DK: Is there one song that you wrote for the Dead are you most proud of?

JB: I don’t think it’s appropriate to take pride in that stuff in the first place because I think that the good stuff is given to you, it just shows up, and you can be proud of the fact that you were capable of getting out of the way of it, or proud of the fact that the holy spirit decided to give it to you. How often I have wondered why God in its wisdom decided to give it to Bob Dylan not his far more worthy servant me. I really feel like for me to take pride in my songs would be like the faucet taking pride for the water.

DK: Do you have optimism that courts will soon strike down the Digital Millennium Copyright Act?

JB: I think it will have to be basically torn apart piece by piece, which is why we have been doing hacking away at its various limbs. But eventually it will become manifestly obvious that it’s simply impractical to the creation of new technology that open systems are inherently more powerful then closed systems are, and the DMCA closes a lot of systems. First you get a broad popular disagreement with a point of the law, and in general an unwillingness to obey it, and gradually then the community who regulates the law comes around and recognizes it’s not practical to go on keeping it.
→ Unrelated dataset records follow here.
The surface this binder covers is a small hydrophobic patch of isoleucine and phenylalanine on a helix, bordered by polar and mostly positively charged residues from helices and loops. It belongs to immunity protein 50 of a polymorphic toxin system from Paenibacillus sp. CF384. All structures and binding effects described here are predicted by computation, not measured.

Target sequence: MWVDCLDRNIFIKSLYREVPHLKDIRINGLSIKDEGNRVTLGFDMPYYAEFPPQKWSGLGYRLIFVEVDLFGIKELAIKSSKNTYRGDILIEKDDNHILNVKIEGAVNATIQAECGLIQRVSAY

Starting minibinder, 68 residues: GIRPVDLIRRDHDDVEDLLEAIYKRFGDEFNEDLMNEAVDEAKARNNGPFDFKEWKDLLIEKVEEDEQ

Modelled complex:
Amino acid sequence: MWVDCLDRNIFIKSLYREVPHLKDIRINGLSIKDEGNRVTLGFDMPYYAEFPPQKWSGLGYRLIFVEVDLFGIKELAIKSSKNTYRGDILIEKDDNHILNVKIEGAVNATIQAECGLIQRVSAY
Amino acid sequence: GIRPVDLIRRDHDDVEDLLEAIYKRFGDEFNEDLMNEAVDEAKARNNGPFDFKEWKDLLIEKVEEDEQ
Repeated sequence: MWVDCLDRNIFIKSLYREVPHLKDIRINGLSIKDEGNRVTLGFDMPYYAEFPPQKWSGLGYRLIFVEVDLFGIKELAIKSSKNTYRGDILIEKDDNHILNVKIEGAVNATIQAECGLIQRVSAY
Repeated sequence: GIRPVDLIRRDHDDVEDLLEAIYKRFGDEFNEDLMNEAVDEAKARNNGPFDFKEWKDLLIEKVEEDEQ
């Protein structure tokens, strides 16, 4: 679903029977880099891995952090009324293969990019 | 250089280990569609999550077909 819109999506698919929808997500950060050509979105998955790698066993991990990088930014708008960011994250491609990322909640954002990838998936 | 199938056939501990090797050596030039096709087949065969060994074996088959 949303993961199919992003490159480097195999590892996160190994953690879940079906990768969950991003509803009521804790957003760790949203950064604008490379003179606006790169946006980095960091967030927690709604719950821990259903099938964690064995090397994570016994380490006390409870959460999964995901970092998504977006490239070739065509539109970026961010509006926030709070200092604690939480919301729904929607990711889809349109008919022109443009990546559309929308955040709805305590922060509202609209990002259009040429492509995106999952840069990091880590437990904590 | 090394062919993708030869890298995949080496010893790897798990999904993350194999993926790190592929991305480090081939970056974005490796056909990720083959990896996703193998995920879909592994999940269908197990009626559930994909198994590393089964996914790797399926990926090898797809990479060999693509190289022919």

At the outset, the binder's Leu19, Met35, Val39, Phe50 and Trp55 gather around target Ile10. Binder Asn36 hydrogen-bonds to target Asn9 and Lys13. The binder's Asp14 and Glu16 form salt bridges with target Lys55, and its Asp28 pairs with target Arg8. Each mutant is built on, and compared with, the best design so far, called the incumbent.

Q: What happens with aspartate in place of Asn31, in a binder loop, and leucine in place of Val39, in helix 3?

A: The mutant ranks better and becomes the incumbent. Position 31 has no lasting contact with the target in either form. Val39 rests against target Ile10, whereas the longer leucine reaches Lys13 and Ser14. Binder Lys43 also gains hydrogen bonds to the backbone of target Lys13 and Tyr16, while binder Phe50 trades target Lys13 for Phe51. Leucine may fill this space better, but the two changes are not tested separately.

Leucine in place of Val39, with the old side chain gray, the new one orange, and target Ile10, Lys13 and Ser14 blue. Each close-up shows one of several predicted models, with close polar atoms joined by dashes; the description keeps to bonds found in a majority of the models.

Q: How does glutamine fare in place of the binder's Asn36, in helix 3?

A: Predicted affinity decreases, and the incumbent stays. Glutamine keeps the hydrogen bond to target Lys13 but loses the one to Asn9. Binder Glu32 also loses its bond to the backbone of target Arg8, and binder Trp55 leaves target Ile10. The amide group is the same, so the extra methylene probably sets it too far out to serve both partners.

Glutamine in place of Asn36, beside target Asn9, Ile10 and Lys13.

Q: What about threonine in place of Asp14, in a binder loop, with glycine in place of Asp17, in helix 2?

DK: Can you talk about being arrested at the San Francisco Airport for having small amount of marijuana in your bag?

JB: I was coming back from Burning Man heading to New York and had a small bottle of Advil in the bottom of my suitcase and had enough marijuana in it to roll two or three joints and enough mushrooms to get high with a friend, not exactly commercial distribution. Because of the Patriot Act, they asserted the right to search my bag, even though it had been checked. Unless you turn that into a general warrant, which is forbidden by the Constitution, all they were allowed to search for was something that could endanger the aircraft from the baggage compartment which would be an explosive, there really only allowed search for explosives. They were claiming that in the course of trying to find explosives they found something else, that they had the right to bust me for that. They opened up the Advil bottle smelled the pot and drag me off the plane and treated me like a terrorist for a day. It was unbelievable even cavity searches. I was handcuffed to a rail downstairs at SFO for about five hours and then taken to the Redwood City jail and placed in conditions that made it really difficult to even inform anybody that I had been arrested.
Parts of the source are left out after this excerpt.